The preceding examples have considered only 10.2 kHz. Many receivers are capable of using the other Omega frequencies for various purposes. One such purpose is lane ambiguity resolution. There is a 3:4 frequency ratio between 10.2 kHz and 13.6 kHz. This relationship also applies to other wavelengths. Three 10.2 kHz wavelengths are the same length as four 13.6 wavelengths (Figure 8-4), or 24 NM on the baseline in the hyperbolic mode (48 NM in the direct ranging mode). A wavelength of 24 NM would correspond to a frequency of 3.4 kHz, which is the difference between 10.2 and 13.6 kHz. The receiver can synthesize a 3.4 kHz Omega signal by combining the 10.2 and 13.6 kHz signals. The 10.2 kHz lane numbers, which are evenly divisible by 3, form the boundaries of 3.4 kHz course lanes (Figure 8-5). The 3.4 kHz phase differences can be plotted in these course lanes. The resulting fix is then used to reset the 10.2 kHz lane count.

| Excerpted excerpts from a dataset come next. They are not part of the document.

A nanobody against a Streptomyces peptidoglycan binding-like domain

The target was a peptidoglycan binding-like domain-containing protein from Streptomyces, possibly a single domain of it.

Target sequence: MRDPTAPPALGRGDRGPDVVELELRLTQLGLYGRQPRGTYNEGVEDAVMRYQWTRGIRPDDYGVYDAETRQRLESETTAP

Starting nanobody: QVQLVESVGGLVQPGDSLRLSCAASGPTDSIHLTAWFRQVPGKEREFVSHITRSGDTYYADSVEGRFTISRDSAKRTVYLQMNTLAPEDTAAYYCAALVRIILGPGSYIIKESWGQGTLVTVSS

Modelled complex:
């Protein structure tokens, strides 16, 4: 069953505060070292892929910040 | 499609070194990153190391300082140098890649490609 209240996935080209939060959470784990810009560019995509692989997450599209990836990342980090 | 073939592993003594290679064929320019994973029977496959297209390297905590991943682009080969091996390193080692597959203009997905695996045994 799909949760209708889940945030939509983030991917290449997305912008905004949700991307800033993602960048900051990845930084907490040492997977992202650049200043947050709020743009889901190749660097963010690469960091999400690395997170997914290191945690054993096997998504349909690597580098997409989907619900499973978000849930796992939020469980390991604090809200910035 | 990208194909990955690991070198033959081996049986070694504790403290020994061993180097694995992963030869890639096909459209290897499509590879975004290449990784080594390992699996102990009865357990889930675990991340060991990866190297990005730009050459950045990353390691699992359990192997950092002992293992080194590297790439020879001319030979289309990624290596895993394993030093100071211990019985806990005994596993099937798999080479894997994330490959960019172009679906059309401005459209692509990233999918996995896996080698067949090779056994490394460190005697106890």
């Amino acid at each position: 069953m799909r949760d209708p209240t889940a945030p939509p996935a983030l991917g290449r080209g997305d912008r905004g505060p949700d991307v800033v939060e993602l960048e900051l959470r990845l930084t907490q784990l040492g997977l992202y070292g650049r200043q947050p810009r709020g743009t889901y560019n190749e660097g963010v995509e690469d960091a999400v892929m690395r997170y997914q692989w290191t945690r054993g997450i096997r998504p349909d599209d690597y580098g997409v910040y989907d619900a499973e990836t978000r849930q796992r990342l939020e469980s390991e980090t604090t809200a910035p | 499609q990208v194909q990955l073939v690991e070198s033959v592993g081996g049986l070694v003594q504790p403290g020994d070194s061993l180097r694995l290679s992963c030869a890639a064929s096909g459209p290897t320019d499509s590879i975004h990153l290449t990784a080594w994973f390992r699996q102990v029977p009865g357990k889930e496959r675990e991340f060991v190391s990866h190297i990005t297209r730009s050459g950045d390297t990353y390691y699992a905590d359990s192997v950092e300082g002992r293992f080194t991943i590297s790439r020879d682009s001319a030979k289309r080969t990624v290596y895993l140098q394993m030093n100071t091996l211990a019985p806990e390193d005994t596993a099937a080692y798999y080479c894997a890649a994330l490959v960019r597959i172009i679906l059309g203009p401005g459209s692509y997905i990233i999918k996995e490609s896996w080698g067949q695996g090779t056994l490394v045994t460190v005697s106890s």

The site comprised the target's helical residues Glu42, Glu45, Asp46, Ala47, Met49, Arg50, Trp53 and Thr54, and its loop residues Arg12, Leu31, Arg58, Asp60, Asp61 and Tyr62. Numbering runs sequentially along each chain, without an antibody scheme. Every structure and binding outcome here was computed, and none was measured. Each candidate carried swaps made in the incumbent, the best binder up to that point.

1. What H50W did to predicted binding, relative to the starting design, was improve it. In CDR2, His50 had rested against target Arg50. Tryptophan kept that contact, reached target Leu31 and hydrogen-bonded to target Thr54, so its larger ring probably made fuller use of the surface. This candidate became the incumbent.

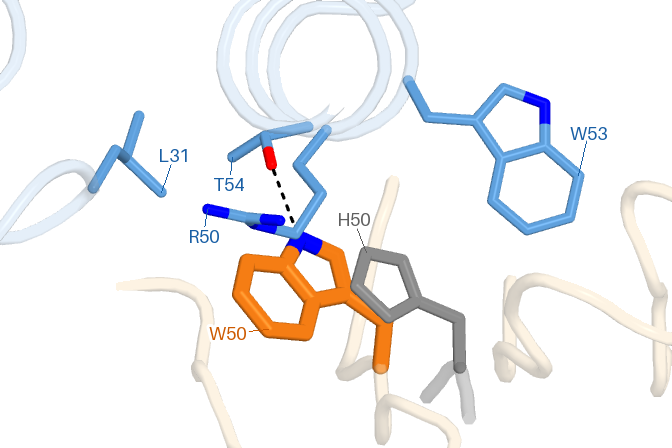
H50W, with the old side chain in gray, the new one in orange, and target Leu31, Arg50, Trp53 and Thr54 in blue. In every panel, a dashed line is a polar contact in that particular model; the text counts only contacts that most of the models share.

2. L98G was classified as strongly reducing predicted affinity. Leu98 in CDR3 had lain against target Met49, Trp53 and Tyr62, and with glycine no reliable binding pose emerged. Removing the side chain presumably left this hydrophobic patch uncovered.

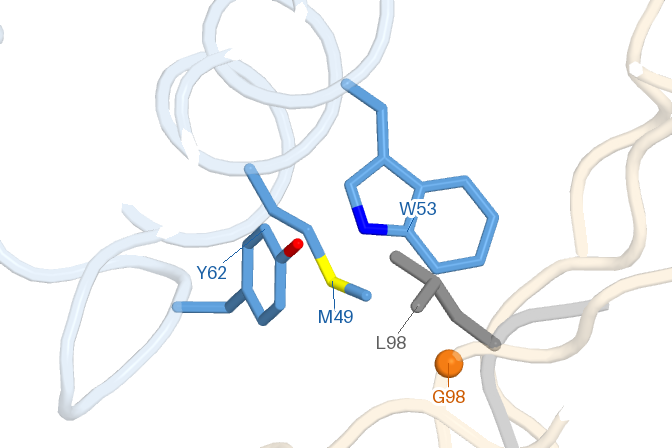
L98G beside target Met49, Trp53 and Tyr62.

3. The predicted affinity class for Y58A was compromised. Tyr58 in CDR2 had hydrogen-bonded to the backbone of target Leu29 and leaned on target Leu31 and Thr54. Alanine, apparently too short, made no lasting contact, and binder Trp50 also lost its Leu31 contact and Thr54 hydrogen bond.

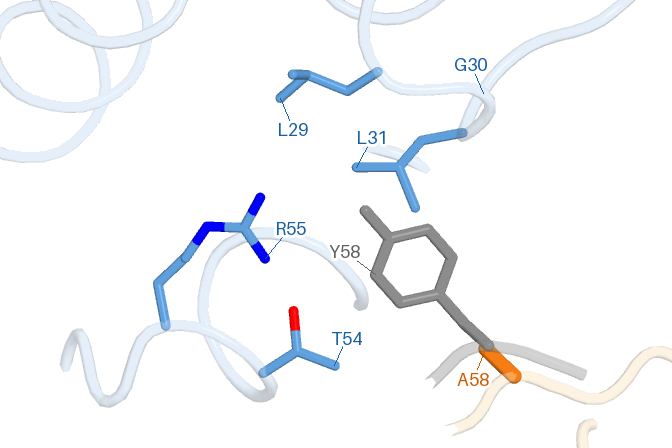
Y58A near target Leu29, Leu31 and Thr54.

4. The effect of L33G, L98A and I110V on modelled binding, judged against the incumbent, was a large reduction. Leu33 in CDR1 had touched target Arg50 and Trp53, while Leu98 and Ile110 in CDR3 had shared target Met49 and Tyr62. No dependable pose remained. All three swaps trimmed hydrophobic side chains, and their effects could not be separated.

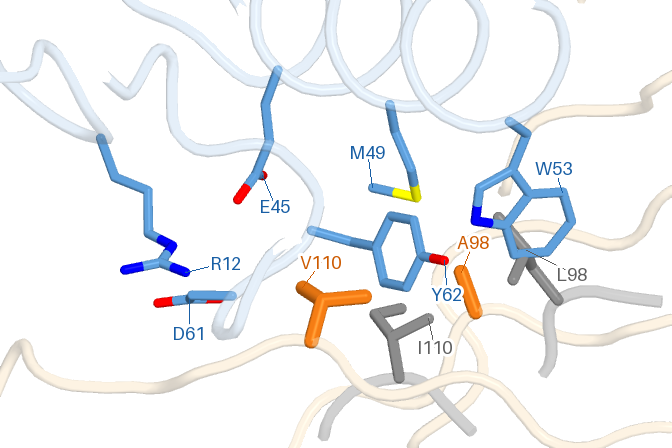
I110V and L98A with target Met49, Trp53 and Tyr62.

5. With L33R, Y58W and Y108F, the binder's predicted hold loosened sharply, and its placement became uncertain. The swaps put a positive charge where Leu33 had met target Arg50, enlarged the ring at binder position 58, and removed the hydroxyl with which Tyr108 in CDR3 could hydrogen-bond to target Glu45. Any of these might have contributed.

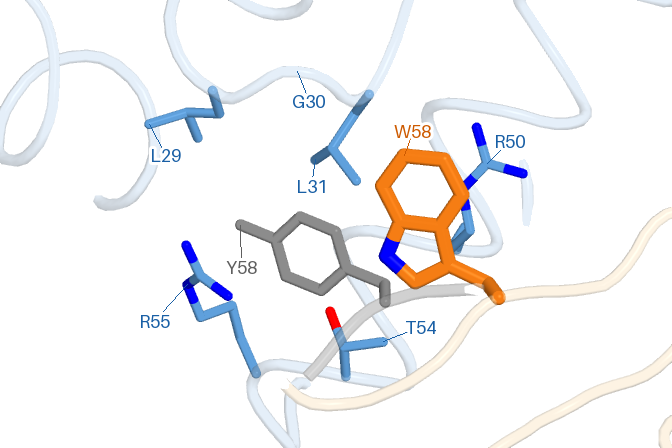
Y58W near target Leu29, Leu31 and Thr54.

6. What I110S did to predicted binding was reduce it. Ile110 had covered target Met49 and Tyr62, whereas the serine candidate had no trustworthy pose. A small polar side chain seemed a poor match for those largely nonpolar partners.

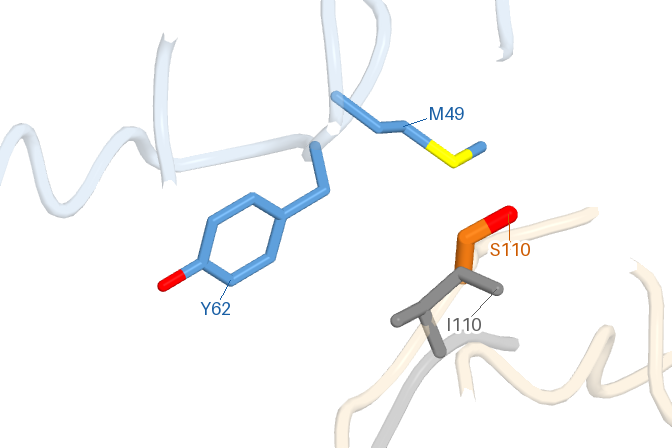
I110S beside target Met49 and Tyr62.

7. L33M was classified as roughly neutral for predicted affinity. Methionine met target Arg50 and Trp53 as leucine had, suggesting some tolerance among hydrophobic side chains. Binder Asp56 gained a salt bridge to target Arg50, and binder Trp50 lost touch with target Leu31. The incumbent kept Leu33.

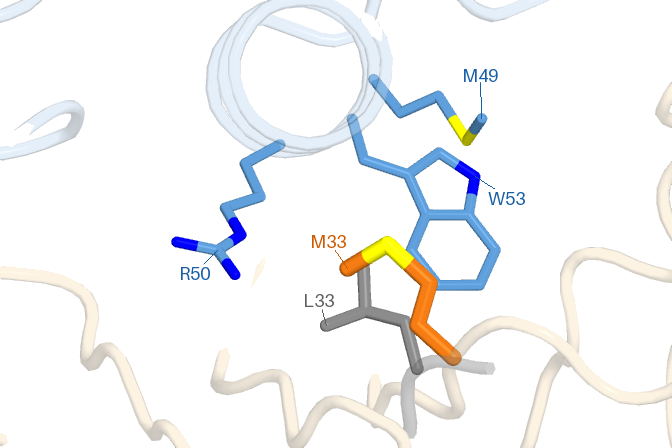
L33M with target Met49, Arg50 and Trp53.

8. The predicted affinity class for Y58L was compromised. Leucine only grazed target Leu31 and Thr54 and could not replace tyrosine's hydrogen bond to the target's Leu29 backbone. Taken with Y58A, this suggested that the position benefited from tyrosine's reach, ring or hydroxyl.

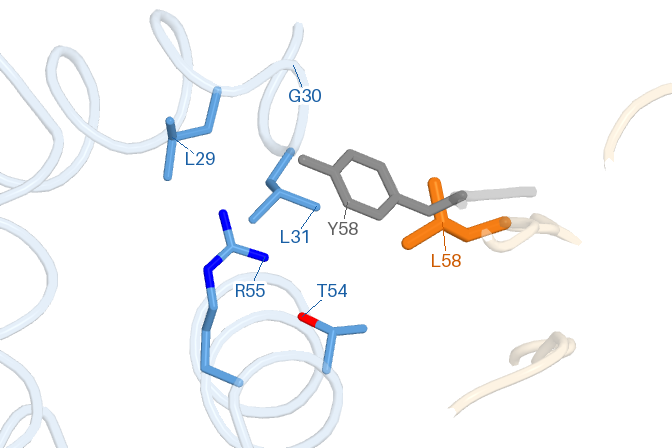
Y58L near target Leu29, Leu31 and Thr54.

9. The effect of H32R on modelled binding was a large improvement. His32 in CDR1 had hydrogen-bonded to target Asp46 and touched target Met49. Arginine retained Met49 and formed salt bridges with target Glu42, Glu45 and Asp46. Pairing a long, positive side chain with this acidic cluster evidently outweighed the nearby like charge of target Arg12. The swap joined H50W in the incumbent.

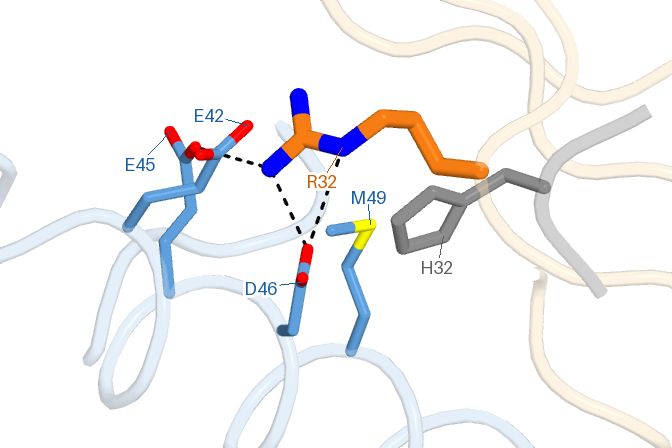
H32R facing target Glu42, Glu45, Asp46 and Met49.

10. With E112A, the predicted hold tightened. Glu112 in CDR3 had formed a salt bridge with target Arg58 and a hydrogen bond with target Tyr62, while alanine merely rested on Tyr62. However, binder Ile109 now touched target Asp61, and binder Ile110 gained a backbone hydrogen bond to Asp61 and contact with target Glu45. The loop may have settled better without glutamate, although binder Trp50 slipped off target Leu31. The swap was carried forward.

w. Omega Navigation System Center. The Omega Navigation System Center (ONSCEN) is the Coast Guard unit responsible for the operational control of Omega. ONSCEN is staffed on weekdays between 7:00 am. and 3:30 pm, eastern time. During these hours information on Omega, including the current system status, scheduled off-air periods, and any navigational warnings in effect may be obtained by calling (703) 866-3800. At other times a command duty officer (CDO) is on watch and can be contacted by calling the same number; a recorded message will give the name and telephone number of the CDO. Written inquiries may be addressed to: Commanding Officer, Omega Navigation System Center, 7323 Telegraph Road, Alexandria, VA 22310-3998. A recorded message giving the current status of Omega is available at any time by calling (703) 866-3801. This recording gives the dates and times of scheduled off-air periods, any navigational warnings in effect due to signal disturbances, and any other important system information. Routine Omega status reports and navigational warnings are also available through the following means.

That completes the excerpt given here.